═════ GIVEN ENTRIES ═════
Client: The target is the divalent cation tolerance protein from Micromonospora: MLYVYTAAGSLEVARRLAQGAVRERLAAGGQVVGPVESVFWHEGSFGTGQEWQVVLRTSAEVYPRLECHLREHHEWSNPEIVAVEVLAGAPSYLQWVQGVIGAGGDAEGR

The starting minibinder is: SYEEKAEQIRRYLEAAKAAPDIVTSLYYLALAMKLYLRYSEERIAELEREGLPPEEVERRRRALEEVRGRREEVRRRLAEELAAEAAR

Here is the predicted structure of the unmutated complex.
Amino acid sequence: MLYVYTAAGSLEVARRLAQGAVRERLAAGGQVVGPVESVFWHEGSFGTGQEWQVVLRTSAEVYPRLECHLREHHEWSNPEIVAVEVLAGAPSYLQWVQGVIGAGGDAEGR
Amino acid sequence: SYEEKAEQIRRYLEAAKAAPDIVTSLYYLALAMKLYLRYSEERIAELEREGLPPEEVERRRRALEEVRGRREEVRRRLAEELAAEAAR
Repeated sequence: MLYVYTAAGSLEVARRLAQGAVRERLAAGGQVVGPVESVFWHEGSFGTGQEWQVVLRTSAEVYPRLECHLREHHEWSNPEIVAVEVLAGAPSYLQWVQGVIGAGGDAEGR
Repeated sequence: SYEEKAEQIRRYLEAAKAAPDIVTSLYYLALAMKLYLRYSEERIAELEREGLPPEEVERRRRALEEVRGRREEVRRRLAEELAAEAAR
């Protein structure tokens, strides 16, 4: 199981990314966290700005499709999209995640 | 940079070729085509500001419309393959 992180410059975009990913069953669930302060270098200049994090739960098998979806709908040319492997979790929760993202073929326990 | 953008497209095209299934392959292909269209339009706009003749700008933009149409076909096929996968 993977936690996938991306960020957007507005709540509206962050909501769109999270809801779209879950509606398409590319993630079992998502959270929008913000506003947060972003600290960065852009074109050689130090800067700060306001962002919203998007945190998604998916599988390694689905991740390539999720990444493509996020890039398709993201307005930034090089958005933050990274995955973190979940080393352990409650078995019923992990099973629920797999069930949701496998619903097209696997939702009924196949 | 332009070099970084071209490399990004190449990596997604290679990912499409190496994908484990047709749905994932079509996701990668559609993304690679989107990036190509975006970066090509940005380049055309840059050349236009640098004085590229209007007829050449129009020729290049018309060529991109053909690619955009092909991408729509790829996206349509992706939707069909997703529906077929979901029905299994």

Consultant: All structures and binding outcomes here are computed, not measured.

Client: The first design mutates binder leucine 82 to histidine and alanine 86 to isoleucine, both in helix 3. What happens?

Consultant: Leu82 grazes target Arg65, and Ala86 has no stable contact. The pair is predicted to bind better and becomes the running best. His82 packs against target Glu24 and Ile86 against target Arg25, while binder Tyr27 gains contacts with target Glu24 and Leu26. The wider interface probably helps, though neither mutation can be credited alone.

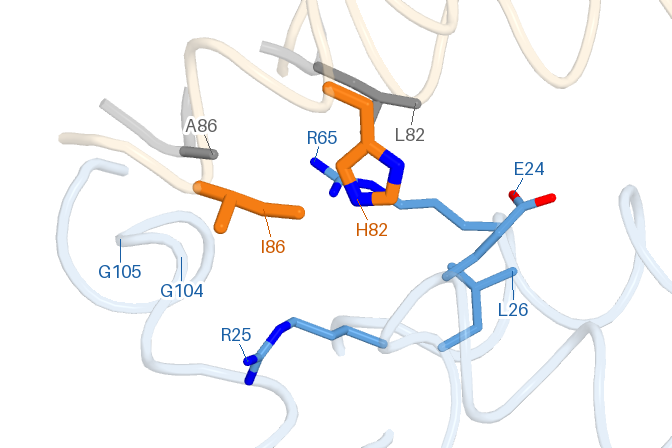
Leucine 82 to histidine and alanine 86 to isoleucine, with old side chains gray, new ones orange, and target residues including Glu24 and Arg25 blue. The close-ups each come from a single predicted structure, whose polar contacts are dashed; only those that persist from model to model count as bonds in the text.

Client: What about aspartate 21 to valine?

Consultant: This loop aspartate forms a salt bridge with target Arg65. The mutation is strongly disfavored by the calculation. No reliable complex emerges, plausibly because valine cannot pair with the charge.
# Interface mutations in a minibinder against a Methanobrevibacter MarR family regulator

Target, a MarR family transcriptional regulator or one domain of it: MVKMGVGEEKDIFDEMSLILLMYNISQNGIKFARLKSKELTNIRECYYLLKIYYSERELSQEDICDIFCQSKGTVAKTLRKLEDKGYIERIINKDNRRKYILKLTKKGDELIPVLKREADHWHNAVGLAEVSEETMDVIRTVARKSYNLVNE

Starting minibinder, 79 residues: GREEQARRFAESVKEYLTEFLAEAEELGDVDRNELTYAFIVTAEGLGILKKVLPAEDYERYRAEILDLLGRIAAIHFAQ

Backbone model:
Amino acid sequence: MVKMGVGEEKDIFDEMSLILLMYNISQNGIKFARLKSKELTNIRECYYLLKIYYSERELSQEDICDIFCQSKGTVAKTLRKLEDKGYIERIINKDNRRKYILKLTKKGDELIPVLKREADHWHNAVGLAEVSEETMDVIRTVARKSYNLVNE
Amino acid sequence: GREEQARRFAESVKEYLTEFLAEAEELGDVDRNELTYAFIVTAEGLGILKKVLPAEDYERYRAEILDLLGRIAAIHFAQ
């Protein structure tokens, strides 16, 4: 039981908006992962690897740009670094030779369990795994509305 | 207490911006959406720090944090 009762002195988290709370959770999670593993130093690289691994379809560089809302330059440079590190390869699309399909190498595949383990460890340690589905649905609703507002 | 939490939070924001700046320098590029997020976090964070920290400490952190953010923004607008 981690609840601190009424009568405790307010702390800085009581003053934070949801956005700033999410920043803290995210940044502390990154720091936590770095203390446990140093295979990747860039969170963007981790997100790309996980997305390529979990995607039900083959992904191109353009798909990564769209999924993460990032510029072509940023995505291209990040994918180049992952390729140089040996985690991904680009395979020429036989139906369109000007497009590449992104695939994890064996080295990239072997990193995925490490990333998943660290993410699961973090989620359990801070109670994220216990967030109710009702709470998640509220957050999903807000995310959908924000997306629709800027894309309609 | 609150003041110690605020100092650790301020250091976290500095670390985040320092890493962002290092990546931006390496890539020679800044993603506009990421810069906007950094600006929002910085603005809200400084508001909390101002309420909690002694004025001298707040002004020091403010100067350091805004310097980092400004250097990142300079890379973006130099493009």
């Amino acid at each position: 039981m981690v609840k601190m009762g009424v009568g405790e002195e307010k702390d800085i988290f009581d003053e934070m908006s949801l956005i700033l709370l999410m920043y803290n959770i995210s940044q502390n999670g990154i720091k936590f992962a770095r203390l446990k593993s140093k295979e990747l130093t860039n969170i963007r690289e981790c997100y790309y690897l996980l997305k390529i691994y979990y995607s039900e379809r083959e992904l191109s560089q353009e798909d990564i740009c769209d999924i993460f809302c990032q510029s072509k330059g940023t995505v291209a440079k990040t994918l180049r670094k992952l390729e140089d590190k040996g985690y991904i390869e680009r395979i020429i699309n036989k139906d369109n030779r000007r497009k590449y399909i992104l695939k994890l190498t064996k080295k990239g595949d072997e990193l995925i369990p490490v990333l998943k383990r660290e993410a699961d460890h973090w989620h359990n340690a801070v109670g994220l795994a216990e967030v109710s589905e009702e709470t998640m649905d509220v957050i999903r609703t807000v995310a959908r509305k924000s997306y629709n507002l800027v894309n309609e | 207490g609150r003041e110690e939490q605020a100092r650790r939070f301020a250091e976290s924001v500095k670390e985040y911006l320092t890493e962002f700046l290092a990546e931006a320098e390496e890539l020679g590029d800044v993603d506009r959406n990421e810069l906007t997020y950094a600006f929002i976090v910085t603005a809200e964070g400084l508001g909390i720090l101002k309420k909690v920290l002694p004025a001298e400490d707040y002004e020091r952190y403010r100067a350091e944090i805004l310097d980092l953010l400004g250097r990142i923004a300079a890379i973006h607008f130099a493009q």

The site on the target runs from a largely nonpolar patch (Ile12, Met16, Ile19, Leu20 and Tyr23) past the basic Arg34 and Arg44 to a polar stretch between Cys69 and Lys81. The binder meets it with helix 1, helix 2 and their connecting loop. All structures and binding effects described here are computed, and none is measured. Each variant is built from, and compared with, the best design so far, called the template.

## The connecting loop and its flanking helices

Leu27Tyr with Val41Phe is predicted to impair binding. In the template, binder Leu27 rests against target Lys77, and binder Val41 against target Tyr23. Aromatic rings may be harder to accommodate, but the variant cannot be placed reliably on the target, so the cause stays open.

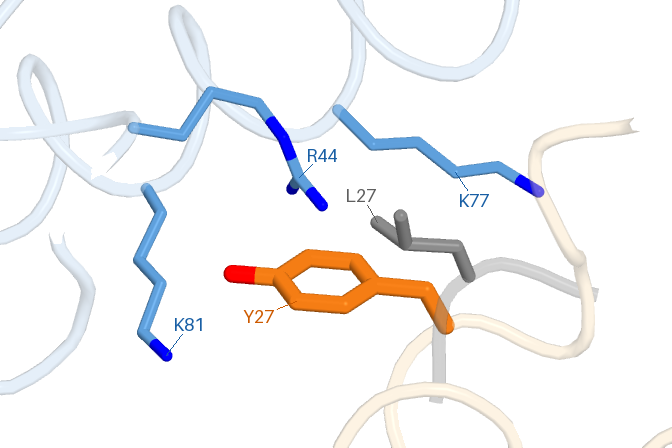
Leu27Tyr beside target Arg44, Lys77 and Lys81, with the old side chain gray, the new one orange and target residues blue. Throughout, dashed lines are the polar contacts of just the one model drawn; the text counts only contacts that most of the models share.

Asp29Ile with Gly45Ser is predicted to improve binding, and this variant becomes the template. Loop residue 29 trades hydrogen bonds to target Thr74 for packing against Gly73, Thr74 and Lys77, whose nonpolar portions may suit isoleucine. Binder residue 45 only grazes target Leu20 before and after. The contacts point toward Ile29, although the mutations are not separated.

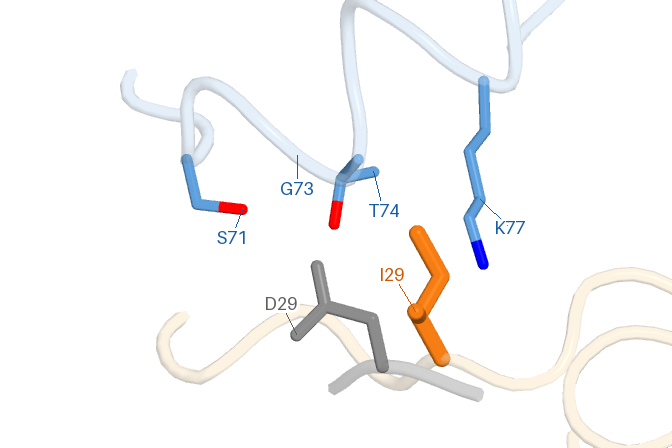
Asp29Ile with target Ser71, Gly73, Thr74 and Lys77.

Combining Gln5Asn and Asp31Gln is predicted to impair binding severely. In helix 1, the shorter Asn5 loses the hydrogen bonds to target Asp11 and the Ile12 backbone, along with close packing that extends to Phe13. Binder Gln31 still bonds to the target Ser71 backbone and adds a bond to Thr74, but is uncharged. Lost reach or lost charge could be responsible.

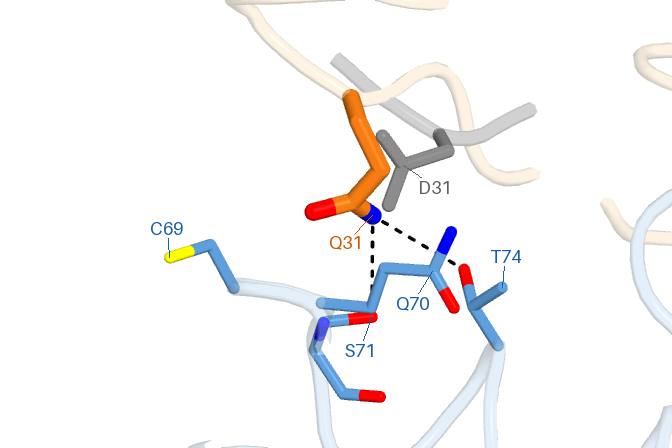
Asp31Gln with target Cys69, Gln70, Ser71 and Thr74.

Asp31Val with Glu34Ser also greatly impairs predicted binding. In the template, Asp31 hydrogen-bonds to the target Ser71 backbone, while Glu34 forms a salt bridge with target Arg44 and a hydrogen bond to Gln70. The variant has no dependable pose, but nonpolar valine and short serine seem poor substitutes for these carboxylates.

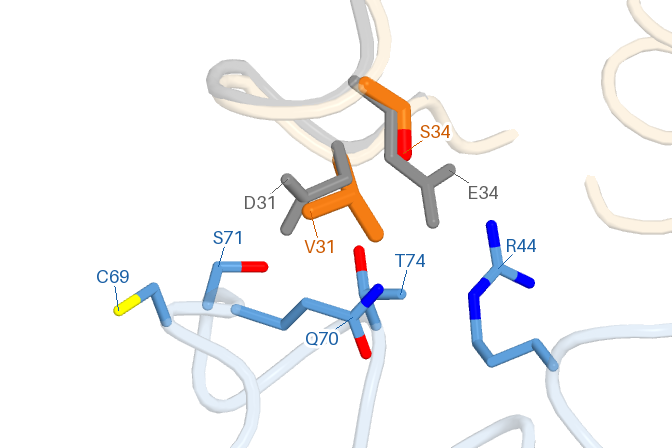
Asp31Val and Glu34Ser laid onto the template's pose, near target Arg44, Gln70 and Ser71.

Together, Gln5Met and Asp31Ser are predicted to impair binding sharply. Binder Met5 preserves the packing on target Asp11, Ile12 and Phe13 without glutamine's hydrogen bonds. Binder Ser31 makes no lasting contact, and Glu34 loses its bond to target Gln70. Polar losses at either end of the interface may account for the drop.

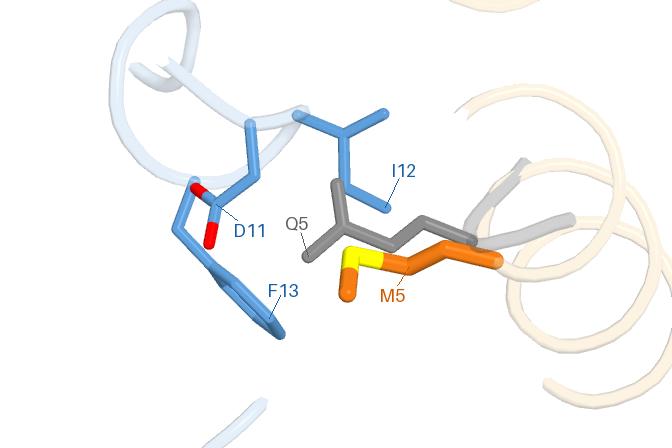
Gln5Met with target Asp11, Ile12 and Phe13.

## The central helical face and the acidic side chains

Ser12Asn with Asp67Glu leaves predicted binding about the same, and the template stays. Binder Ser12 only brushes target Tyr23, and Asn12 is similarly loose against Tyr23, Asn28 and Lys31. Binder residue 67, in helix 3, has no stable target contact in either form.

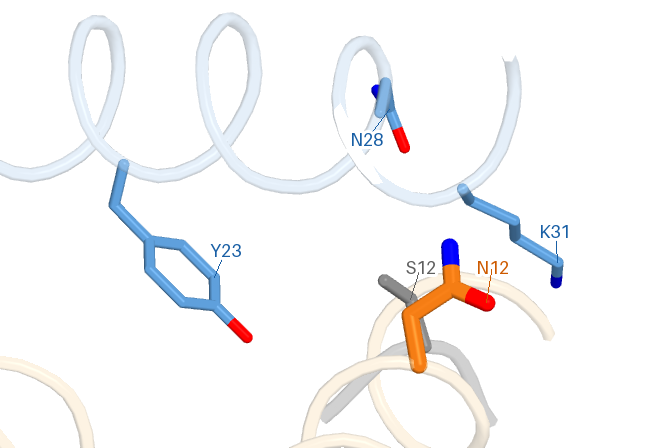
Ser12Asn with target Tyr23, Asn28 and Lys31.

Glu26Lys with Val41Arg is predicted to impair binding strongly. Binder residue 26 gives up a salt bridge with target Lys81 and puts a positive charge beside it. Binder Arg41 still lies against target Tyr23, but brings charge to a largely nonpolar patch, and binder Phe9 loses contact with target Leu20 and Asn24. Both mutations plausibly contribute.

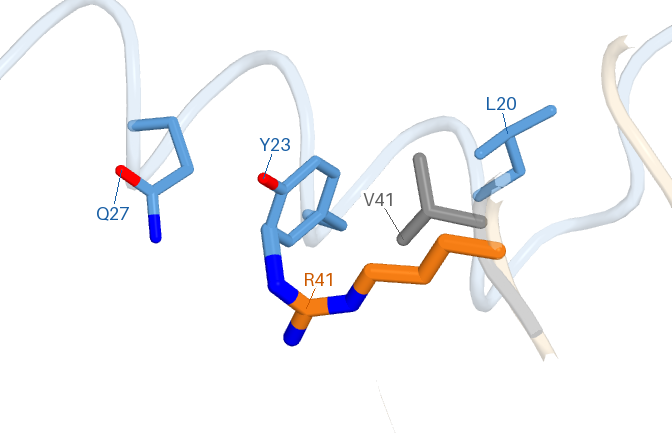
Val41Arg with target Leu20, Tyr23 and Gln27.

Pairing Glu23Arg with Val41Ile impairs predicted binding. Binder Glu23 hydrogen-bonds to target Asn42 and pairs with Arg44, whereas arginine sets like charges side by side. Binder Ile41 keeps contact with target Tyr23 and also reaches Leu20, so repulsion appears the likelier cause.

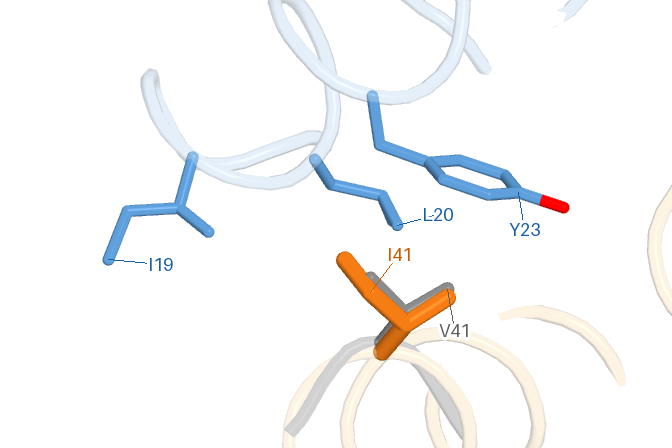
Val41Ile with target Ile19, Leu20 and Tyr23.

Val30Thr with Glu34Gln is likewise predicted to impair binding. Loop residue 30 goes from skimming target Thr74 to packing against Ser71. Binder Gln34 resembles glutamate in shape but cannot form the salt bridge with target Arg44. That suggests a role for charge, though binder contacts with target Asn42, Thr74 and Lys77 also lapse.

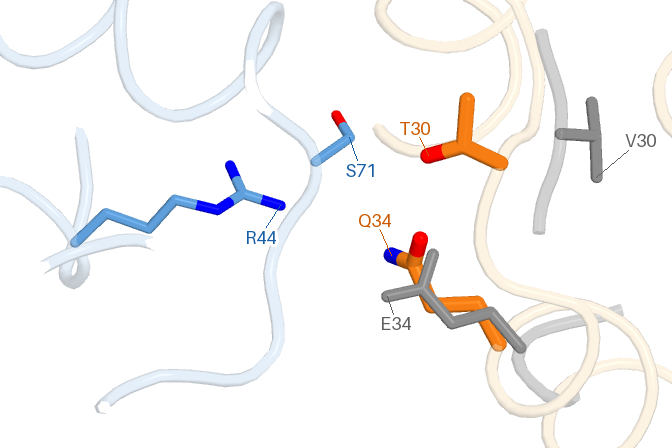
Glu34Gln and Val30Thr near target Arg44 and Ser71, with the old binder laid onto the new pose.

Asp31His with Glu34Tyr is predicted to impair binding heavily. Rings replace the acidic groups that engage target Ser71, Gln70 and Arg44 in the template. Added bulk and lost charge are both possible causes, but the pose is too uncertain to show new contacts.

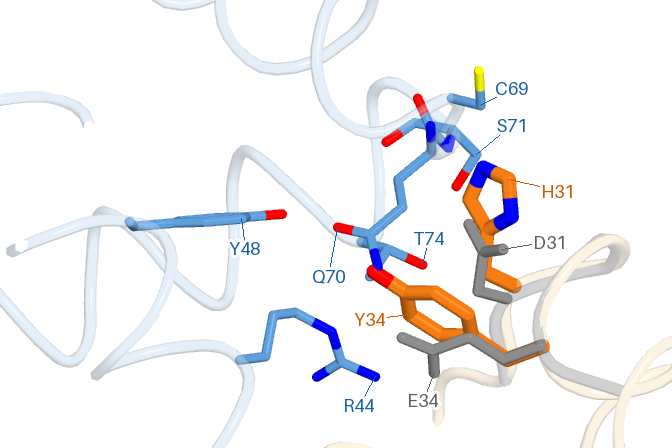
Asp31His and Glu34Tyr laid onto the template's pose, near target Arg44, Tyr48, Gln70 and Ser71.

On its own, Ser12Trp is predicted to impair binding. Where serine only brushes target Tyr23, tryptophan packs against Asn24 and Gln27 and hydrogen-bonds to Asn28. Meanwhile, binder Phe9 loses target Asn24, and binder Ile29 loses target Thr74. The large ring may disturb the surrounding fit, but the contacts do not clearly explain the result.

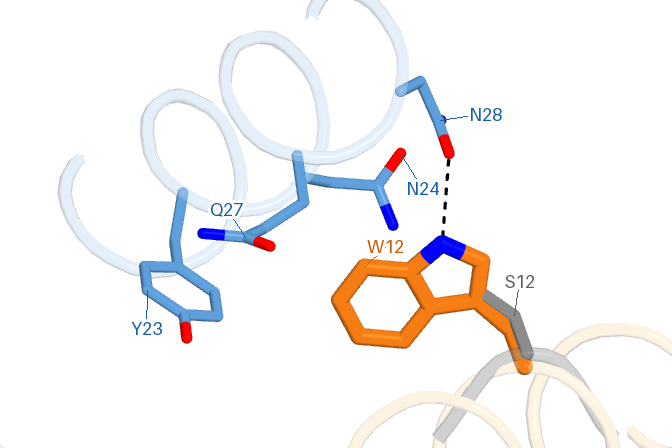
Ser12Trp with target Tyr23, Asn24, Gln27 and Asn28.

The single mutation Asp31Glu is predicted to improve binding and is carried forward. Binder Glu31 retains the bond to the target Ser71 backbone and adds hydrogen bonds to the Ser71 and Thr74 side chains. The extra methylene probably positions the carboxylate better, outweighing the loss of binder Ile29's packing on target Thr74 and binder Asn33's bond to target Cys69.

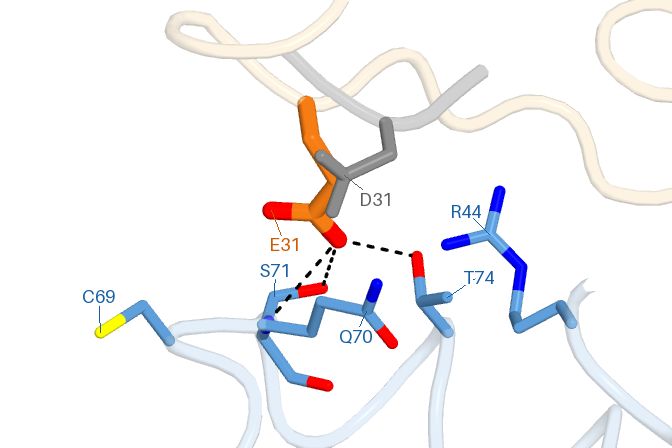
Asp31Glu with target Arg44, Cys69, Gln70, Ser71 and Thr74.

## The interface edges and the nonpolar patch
═════
WHAT TO WORK ON » Check each line of the listing above, and copy it if it contains the word "MarR".

SOLUTION TO THIS TASK »
# Interface mutations in a minibinder against a Methanobrevibacter MarR family regulator
Target, a MarR family transcriptional regulator or one domain of it: MVKMGVGEEKDIFDEMSLILLMYNISQNGIKFARLKSKELTNIRECYYLLKIYYSERELSQEDICDIFCQSKGTVAKTLRKLEDKGYIERIINKDNRRKYILKLTKKGDELIPVLKREADHWHNAVGLAEVSEETMDVIRTVARKSYNLVNE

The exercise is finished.